● **Task statement**:
What's needed is an exact copy of all the data below, without pictures.

● **Supplied information**:

++++++

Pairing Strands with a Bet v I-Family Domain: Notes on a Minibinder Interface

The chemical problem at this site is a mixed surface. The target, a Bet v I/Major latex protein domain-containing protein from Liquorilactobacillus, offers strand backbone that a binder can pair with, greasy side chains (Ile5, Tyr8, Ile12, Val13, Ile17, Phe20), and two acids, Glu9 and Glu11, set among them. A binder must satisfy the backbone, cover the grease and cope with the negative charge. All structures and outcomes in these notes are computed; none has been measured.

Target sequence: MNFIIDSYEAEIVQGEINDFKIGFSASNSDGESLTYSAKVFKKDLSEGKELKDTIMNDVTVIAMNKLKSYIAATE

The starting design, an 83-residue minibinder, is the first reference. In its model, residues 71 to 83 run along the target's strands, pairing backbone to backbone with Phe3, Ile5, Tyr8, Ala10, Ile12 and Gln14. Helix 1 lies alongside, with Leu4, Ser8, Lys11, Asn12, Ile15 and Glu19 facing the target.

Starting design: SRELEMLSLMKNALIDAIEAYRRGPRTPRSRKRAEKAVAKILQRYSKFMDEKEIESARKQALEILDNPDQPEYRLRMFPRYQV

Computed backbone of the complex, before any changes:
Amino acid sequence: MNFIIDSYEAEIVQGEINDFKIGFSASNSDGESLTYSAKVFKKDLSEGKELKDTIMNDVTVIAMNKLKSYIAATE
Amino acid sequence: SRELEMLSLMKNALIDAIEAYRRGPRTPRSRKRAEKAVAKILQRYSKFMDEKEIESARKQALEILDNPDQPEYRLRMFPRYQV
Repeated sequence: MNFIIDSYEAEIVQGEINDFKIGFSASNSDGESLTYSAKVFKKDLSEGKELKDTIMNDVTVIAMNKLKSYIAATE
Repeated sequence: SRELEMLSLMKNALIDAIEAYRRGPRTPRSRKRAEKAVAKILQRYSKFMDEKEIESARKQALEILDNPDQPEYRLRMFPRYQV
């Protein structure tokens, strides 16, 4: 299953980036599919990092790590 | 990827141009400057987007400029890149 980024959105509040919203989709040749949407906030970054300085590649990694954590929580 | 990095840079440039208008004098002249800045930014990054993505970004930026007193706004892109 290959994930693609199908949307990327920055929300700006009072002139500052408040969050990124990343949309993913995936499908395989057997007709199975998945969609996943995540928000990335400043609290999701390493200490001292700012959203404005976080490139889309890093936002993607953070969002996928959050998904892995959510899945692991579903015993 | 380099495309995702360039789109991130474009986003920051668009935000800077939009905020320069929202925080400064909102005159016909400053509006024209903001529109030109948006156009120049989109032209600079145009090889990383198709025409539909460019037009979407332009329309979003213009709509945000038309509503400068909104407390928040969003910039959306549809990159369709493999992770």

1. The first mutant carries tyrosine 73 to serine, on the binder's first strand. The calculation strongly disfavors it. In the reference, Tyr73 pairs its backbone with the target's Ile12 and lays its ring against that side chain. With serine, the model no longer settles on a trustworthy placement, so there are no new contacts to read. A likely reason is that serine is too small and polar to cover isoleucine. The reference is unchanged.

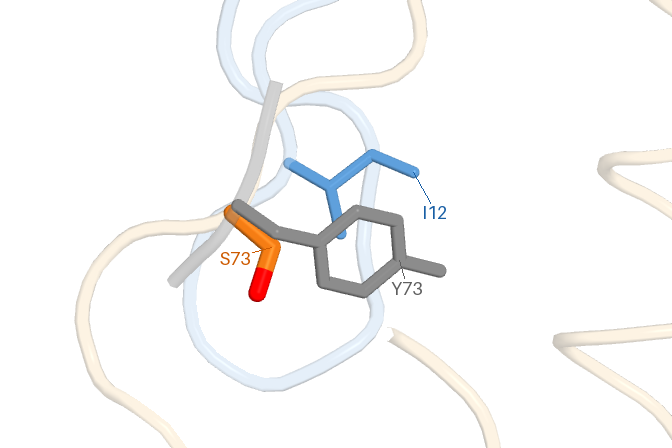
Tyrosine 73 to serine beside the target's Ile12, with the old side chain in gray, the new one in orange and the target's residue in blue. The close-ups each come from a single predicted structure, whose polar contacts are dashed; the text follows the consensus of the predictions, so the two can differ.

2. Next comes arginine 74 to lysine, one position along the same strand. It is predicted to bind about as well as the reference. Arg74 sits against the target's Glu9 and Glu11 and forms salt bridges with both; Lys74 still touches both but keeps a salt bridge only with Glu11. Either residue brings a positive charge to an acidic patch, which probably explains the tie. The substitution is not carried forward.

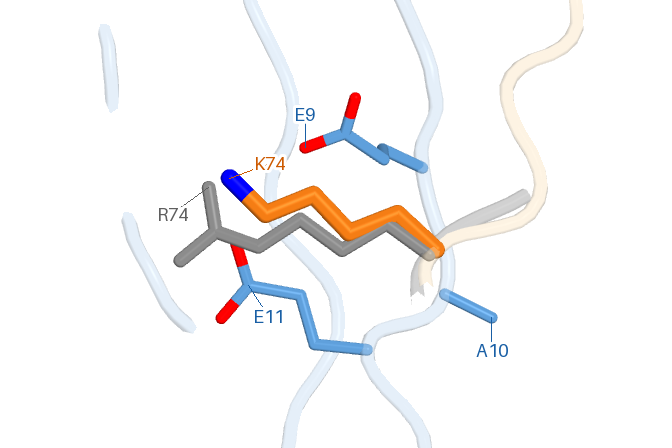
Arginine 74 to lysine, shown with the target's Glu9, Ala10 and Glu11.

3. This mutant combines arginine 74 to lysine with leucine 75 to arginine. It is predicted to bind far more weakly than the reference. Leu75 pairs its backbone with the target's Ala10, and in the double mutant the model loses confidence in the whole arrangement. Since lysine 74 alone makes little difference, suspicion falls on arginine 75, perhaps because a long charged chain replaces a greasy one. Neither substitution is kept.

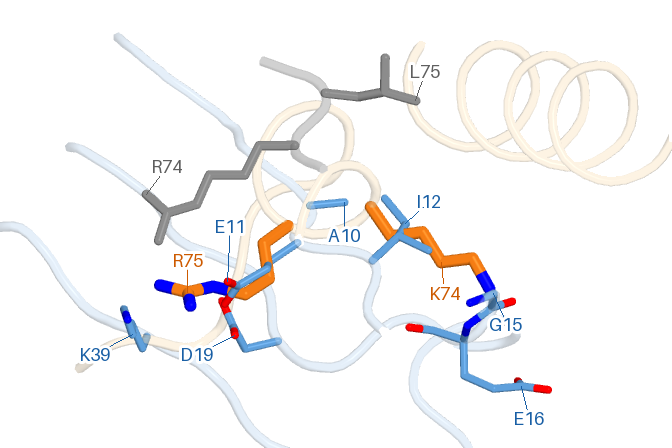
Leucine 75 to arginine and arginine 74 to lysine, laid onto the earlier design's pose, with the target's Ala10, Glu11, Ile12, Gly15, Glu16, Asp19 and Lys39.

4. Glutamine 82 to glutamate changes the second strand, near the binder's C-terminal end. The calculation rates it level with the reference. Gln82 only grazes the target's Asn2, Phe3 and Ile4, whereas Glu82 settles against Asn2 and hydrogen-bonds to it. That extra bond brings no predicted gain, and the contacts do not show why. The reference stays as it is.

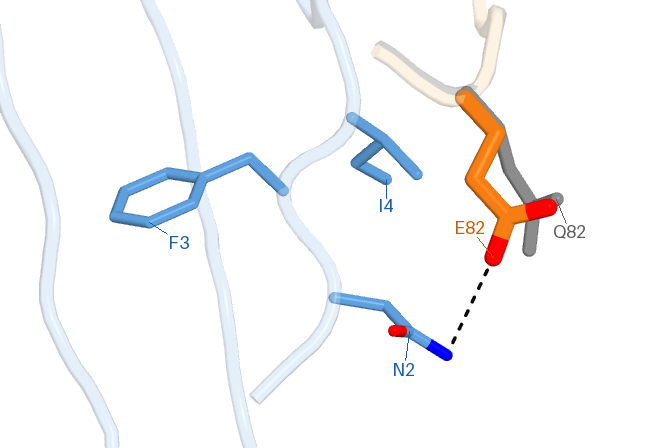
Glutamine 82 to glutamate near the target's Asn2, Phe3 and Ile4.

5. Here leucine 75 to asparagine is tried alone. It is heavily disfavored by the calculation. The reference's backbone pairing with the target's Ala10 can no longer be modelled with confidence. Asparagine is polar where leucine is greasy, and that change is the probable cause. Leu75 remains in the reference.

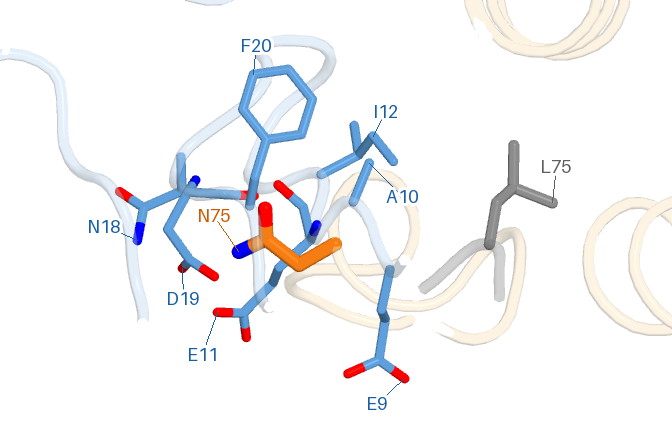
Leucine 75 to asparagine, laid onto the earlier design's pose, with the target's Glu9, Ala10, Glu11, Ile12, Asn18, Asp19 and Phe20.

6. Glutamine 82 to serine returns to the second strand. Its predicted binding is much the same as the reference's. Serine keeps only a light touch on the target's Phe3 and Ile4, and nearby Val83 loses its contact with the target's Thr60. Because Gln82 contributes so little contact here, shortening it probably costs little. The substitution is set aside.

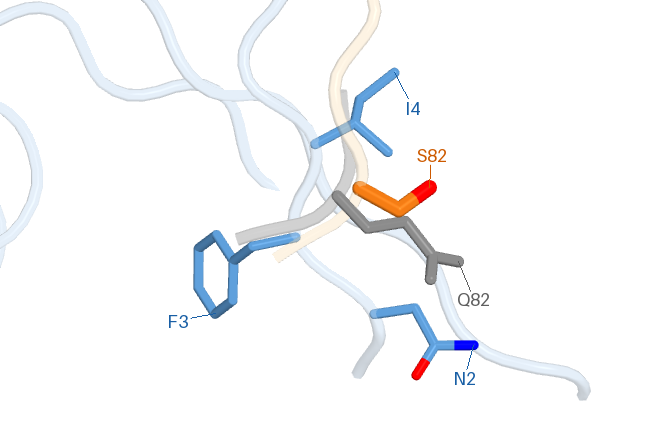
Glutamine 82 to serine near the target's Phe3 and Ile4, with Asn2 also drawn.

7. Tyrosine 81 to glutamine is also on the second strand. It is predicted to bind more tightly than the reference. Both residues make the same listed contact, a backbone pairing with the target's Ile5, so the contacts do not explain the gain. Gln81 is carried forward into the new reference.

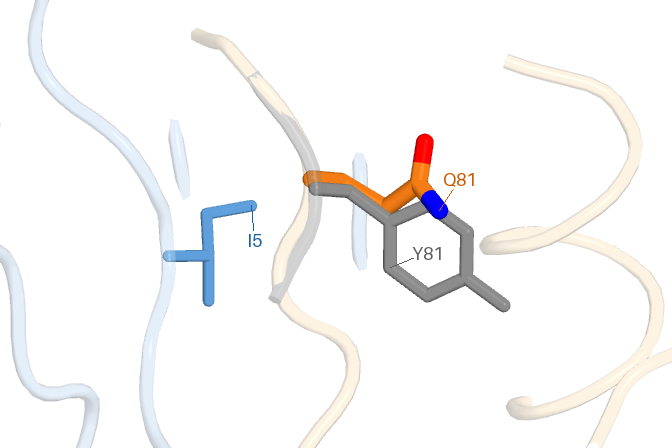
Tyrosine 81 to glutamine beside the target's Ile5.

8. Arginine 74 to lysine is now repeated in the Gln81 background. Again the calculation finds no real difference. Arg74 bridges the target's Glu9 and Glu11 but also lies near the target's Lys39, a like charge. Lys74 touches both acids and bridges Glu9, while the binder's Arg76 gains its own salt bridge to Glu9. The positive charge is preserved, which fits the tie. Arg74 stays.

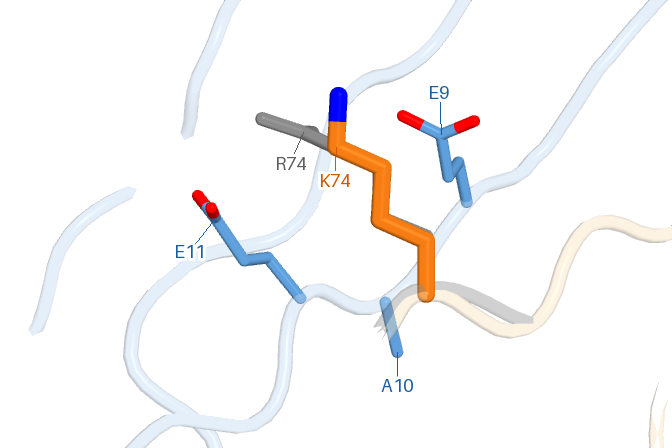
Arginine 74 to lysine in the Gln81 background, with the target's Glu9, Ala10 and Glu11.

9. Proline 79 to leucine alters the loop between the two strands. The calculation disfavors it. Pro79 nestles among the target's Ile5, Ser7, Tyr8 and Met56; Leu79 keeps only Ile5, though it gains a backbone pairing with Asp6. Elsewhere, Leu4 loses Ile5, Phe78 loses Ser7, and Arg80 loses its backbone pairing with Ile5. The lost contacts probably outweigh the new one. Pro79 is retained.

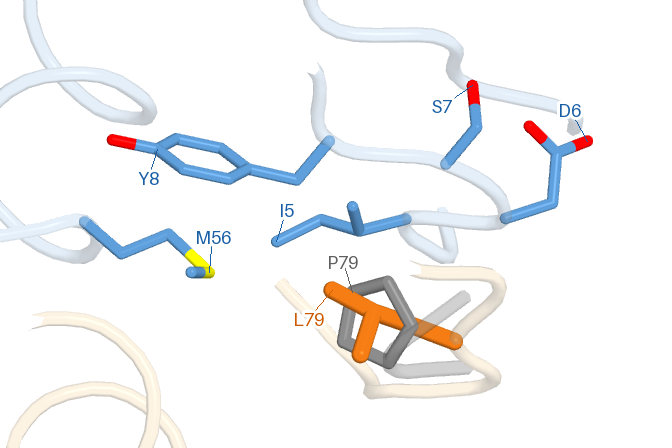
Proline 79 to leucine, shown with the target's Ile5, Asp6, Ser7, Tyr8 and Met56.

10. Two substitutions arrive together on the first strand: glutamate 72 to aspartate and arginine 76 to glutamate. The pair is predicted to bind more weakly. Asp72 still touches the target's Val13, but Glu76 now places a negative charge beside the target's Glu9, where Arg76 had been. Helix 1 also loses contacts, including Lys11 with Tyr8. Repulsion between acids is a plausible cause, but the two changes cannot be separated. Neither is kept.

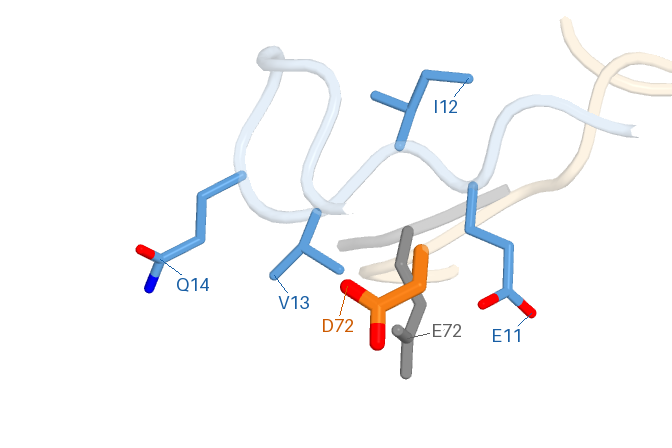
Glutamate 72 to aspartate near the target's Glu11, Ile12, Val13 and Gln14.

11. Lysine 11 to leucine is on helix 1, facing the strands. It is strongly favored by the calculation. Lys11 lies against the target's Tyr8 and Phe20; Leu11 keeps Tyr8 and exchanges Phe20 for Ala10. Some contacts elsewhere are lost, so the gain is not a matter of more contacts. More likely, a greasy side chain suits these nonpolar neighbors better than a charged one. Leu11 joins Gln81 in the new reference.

++++++

● **Solution to the exercise**:
Pairing Strands with a Bet v I-Family Domain: Notes on a Minibinder Interface

The chemical problem at this site is a mixed surface. The target, a Bet v I/Major latex protein domain-containing protein from Liquorilactobacillus, offers strand backbone that a binder can pair with, greasy side chains (Ile5, Tyr8, Ile12, Val13, Ile17, Phe20), and two acids, Glu9 and Glu11, set among them. A binder must satisfy the backbone, cover the grease and cope with the negative charge. All structures and outcomes in these notes are computed; none has been measured.

Target sequence: MNFIIDSYEAEIVQGEINDFKIGFSASNSDGESLTYSAKVFKKDLSEGKELKDTIMNDVTVIAMNKLKSYIAATE

The starting design, an 83-residue minibinder, is the first reference. In its model, residues 71 to 83 run along the target's strands, pairing backbone to backbone with Phe3, Ile5, Tyr8, Ala10, Ile12 and Gln14. Helix 1 lies alongside, with Leu4, Ser8, Lys11, Asn12, Ile15 and Glu19 facing the target.

Starting design: SRELEMLSLMKNALIDAIEAYRRGPRTPRSRKRAEKAVAKILQRYSKFMDEKEIESARKQALEILDNPDQPEYRLRMFPRYQV

Computed backbone of the complex, before any changes:
Amino acid sequence: MNFIIDSYEAEIVQGEINDFKIGFSASNSDGESLTYSAKVFKKDLSEGKELKDTIMNDVTVIAMNKLKSYIAATE
Amino acid sequence: SRELEMLSLMKNALIDAIEAYRRGPRTPRSRKRAEKAVAKILQRYSKFMDEKEIESARKQALEILDNPDQPEYRLRMFPRYQV
Repeated sequence: MNFIIDSYEAEIVQGEINDFKIGFSASNSDGESLTYSAKVFKKDLSEGKELKDTIMNDVTVIAMNKLKSYIAATE
Repeated sequence: SRELEMLSLMKNALIDAIEAYRRGPRTPRSRKRAEKAVAKILQRYSKFMDEKEIESARKQALEILDNPDQPEYRLRMFPRYQV
């Protein structure tokens, strides 16, 4: 299953980036599919990092790590 | 990827141009400057987007400029890149 980024959105509040919203989709040749949407906030970054300085590649990694954590929580 | 990095840079440039208008004098002249800045930014990054993505970004930026007193706004892109 290959994930693609199908949307990327920055929300700006009072002139500052408040969050990124990343949309993913995936499908395989057997007709199975998945969609996943995540928000990335400043609290999701390493200490001292700012959203404005976080490139889309890093936002993607953070969002996928959050998904892995959510899945692991579903015993 | 380099495309995702360039789109991130474009986003920051668009935000800077939009905020320069929202925080400064909102005159016909400053509006024209903001529109030109948006156009120049989109032209600079145009090889990383198709025409539909460019037009979407332009329309979003213009709509945000038309509503400068909104407390928040969003910039959306549809990159369709493999992770």

1. The first mutant carries tyrosine 73 to serine, on the binder's first strand. The calculation strongly disfavors it. In the reference, Tyr73 pairs its backbone with the target's Ile12 and lays its ring against that side chain. With serine, the model no longer settles on a trustworthy placement, so there are no new contacts to read. A likely reason is that serine is too small and polar to cover isoleucine. The reference is unchanged.

Tyrosine 73 to serine beside the target's Ile12, with the old side chain in gray, the new one in orange and the target's residue in blue. The close-ups each come from a single predicted structure, whose polar contacts are dashed; the text follows the consensus of the predictions, so the two can differ.

2. Next comes arginine 74 to lysine, one position along the same strand. It is predicted to bind about as well as the reference. Arg74 sits against the target's Glu9 and Glu11 and forms salt bridges with both; Lys74 still touches both but keeps a salt bridge only with Glu11. Either residue brings a positive charge to an acidic patch, which probably explains the tie. The substitution is not carried forward.

Arginine 74 to lysine, shown with the target's Glu9, Ala10 and Glu11.

3. This mutant combines arginine 74 to lysine with leucine 75 to arginine. It is predicted to bind far more weakly than the reference. Leu75 pairs its backbone with the target's Ala10, and in the double mutant the model loses confidence in the whole arrangement. Since lysine 74 alone makes little difference, suspicion falls on arginine 75, perhaps because a long charged chain replaces a greasy one. Neither substitution is kept.

Leucine 75 to arginine and arginine 74 to lysine, laid onto the earlier design's pose, with the target's Ala10, Glu11, Ile12, Gly15, Glu16, Asp19 and Lys39.

4. Glutamine 82 to glutamate changes the second strand, near the binder's C-terminal end. The calculation rates it level with the reference. Gln82 only grazes the target's Asn2, Phe3 and Ile4, whereas Glu82 settles against Asn2 and hydrogen-bonds to it. That extra bond brings no predicted gain, and the contacts do not show why. The reference stays as it is.

Glutamine 82 to glutamate near the target's Asn2, Phe3 and Ile4.

5. Here leucine 75 to asparagine is tried alone. It is heavily disfavored by the calculation. The reference's backbone pairing with the target's Ala10 can no longer be modelled with confidence. Asparagine is polar where leucine is greasy, and that change is the probable cause. Leu75 remains in the reference.

Leucine 75 to asparagine, laid onto the earlier design's pose, with the target's Glu9, Ala10, Glu11, Ile12, Asn18, Asp19 and Phe20.

6. Glutamine 82 to serine returns to the second strand. Its predicted binding is much the same as the reference's. Serine keeps only a light touch on the target's Phe3 and Ile4, and nearby Val83 loses its contact with the target's Thr60. Because Gln82 contributes so little contact here, shortening it probably costs little. The substitution is set aside.

Glutamine 82 to serine near the target's Phe3 and Ile4, with Asn2 also drawn.

7. Tyrosine 81 to glutamine is also on the second strand. It is predicted to bind more tightly than the reference. Both residues make the same listed contact, a backbone pairing with the target's Ile5, so the contacts do not explain the gain. Gln81 is carried forward into the new reference.

Tyrosine 81 to glutamine beside the target's Ile5.

8. Arginine 74 to lysine is now repeated in the Gln81 background. Again the calculation finds no real difference. Arg74 bridges the target's Glu9 and Glu11 but also lies near the target's Lys39, a like charge. Lys74 touches both acids and bridges Glu9, while the binder's Arg76 gains its own salt bridge to Glu9. The positive charge is preserved, which fits the tie. Arg74 stays.

Arginine 74 to lysine in the Gln81 background, with the target's Glu9, Ala10 and Glu11.

9. Proline 79 to leucine alters the loop between the two strands. The calculation disfavors it. Pro79 nestles among the target's Ile5, Ser7, Tyr8 and Met56; Leu79 keeps only Ile5, though it gains a backbone pairing with Asp6. Elsewhere, Leu4 loses Ile5, Phe78 loses Ser7, and Arg80 loses its backbone pairing with Ile5. The lost contacts probably outweigh the new one. Pro79 is retained.

Proline 79 to leucine, shown with the target's Ile5, Asp6, Ser7, Tyr8 and Met56.

10. Two substitutions arrive together on the first strand: glutamate 72 to aspartate and arginine 76 to glutamate. The pair is predicted to bind more weakly. Asp72 still touches the target's Val13, but Glu76 now places a negative charge beside the target's Glu9, where Arg76 had been. Helix 1 also loses contacts, including Lys11 with Tyr8. Repulsion between acids is a plausible cause, but the two changes cannot be separated. Neither is kept.

Glutamate 72 to aspartate near the target's Glu11, Ile12, Val13 and Gln14.

11. Lysine 11 to leucine is on helix 1, facing the strands. It is strongly favored by the calculation. Lys11 lies against the target's Tyr8 and Phe20; Leu11 keeps Tyr8 and exchanges Phe20 for Ala10. Some contacts elsewhere are lost, so the gain is not a matter of more contacts. More likely, a greasy side chain suits these nonpolar neighbors better than a charged one. Leu11 joins Gln81 in the new reference.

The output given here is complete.